AIM OF THE EXERCISE:
Write the entries again exactly, with no line missing.
----- SOURCE MATERIAL -----
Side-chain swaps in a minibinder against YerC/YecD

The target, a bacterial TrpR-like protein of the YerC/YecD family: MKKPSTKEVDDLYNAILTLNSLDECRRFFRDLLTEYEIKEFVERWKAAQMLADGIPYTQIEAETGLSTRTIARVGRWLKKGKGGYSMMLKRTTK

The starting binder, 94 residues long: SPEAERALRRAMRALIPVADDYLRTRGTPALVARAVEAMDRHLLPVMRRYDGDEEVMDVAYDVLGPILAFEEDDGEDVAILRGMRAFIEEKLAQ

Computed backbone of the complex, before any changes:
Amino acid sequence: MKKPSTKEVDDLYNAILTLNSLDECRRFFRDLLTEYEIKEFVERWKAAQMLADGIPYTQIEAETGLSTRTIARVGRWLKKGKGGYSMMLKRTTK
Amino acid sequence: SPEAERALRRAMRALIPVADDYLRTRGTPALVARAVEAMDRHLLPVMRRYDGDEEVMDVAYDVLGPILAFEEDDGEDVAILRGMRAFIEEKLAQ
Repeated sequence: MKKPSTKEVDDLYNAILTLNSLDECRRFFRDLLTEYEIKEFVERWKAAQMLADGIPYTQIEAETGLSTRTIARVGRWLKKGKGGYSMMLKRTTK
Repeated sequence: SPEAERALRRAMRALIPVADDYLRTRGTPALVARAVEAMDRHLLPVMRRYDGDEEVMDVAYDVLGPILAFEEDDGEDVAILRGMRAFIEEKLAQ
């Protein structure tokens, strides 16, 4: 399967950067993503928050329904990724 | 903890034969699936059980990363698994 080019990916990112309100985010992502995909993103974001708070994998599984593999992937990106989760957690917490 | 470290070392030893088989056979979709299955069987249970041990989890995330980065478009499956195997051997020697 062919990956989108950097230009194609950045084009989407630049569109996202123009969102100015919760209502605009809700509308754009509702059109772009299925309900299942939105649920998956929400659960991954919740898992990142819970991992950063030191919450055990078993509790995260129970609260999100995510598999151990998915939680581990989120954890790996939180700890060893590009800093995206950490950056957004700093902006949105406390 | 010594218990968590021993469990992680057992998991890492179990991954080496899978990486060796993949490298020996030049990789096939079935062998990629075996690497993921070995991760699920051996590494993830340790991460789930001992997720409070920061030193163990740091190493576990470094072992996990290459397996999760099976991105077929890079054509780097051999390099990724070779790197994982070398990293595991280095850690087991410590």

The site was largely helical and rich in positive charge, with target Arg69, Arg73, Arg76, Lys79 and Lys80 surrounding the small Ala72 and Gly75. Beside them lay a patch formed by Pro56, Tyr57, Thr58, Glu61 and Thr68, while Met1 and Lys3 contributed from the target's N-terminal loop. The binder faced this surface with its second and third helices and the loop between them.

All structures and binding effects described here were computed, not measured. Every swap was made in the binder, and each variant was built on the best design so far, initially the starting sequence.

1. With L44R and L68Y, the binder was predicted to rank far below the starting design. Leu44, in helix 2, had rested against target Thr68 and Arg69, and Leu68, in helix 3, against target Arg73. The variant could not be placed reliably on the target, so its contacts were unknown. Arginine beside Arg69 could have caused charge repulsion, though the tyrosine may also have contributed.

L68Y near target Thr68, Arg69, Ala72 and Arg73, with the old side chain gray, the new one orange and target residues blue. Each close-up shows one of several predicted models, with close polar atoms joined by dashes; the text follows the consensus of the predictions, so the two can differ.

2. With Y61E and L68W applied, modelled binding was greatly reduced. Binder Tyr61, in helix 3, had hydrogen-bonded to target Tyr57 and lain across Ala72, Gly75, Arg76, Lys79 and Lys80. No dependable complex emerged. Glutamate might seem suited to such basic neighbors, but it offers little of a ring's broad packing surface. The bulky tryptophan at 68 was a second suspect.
-----
ANSWER AREA:
Side-chain swaps in a minibinder against YerC/YecD

The target, a bacterial TrpR-like protein of the YerC/YecD family: MKKPSTKEVDDLYNAILTLNSLDECRRFFRDLLTEYEIKEFVERWKAAQMLADGIPYTQIEAETGLSTRTIARVGRWLKKGKGGYSMMLKRTTK

The starting binder, 94 residues long: SPEAERALRRAMRALIPVADDYLRTRGTPALVARAVEAMDRHLLPVMRRYDGDEEVMDVAYDVLGPILAFEEDDGEDVAILRGMRAFIEEKLAQ

Computed backbone of the complex, before any changes:
Amino acid sequence: MKKPSTKEVDDLYNAILTLNSLDECRRFFRDLLTEYEIKEFVERWKAAQMLADGIPYTQIEAETGLSTRTIARVGRWLKKGKGGYSMMLKRTTK
Amino acid sequence: SPEAERALRRAMRALIPVADDYLRTRGTPALVARAVEAMDRHLLPVMRRYDGDEEVMDVAYDVLGPILAFEEDDGEDVAILRGMRAFIEEKLAQ
Repeated sequence: MKKPSTKEVDDLYNAILTLNSLDECRRFFRDLLTEYEIKEFVERWKAAQMLADGIPYTQIEAETGLSTRTIARVGRWLKKGKGGYSMMLKRTTK
Repeated sequence: SPEAERALRRAMRALIPVADDYLRTRGTPALVARAVEAMDRHLLPVMRRYDGDEEVMDVAYDVLGPILAFEEDDGEDVAILRGMRAFIEEKLAQ
């Protein structure tokens, strides 16, 4: 399967950067993503928050329904990724 | 903890034969699936059980990363698994 080019990916990112309100985010992502995909993103974001708070994998599984593999992937990106989760957690917490 | 470290070392030893088989056979979709299955069987249970041990989890995330980065478009499956195997051997020697 062919990956989108950097230009194609950045084009989407630049569109996202123009969102100015919760209502605009809700509308754009509702059109772009299925309900299942939105649920998956929400659960991954919740898992990142819970991992950063030191919450055990078993509790995260129970609260999100995510598999151990998915939680581990989120954890790996939180700890060893590009800093995206950490950056957004700093902006949105406390 | 010594218990968590021993469990992680057992998991890492179990991954080496899978990486060796993949490298020996030049990789096939079935062998990629075996690497993921070995991760699920051996590494993830340790991460789930001992997720409070920061030193163990740091190493576990470094072992996990290459397996999760099976991105077929890079054509780097051999390099990724070779790197994982070398990293595991280095850690087991410590």

The site was largely helical and rich in positive charge, with target Arg69, Arg73, Arg76, Lys79 and Lys80 surrounding the small Ala72 and Gly75. Beside them lay a patch formed by Pro56, Tyr57, Thr58, Glu61 and Thr68, while Met1 and Lys3 contributed from the target's N-terminal loop. The binder faced this surface with its second and third helices and the loop between them.

All structures and binding effects described here were computed, not measured. Every swap was made in the binder, and each variant was built on the best design so far, initially the starting sequence.

1. With L44R and L68Y, the binder was predicted to rank far below the starting design. Leu44, in helix 2, had rested against target Thr68 and Arg69, and Leu68, in helix 3, against target Arg73. The variant could not be placed reliably on the target, so its contacts were unknown. Arginine beside Arg69 could have caused charge repulsion, though the tyrosine may also have contributed.

L68Y near target Thr68, Arg69, Ala72 and Arg73, with the old side chain gray, the new one orange and target residues blue. Each close-up shows one of several predicted models, with close polar atoms joined by dashes; the text follows the consensus of the predictions, so the two can differ.

2. With Y61E and L68W applied, modelled binding was greatly reduced. Binder Tyr61, in helix 3, had hydrogen-bonded to target Tyr57 and lain across Ala72, Gly75, Arg76, Lys79 and Lys80. No dependable complex emerged. Glutamate might seem suited to such basic neighbors, but it offers little of a ring's broad packing surface. The bulky tryptophan at 68 was a second suspect.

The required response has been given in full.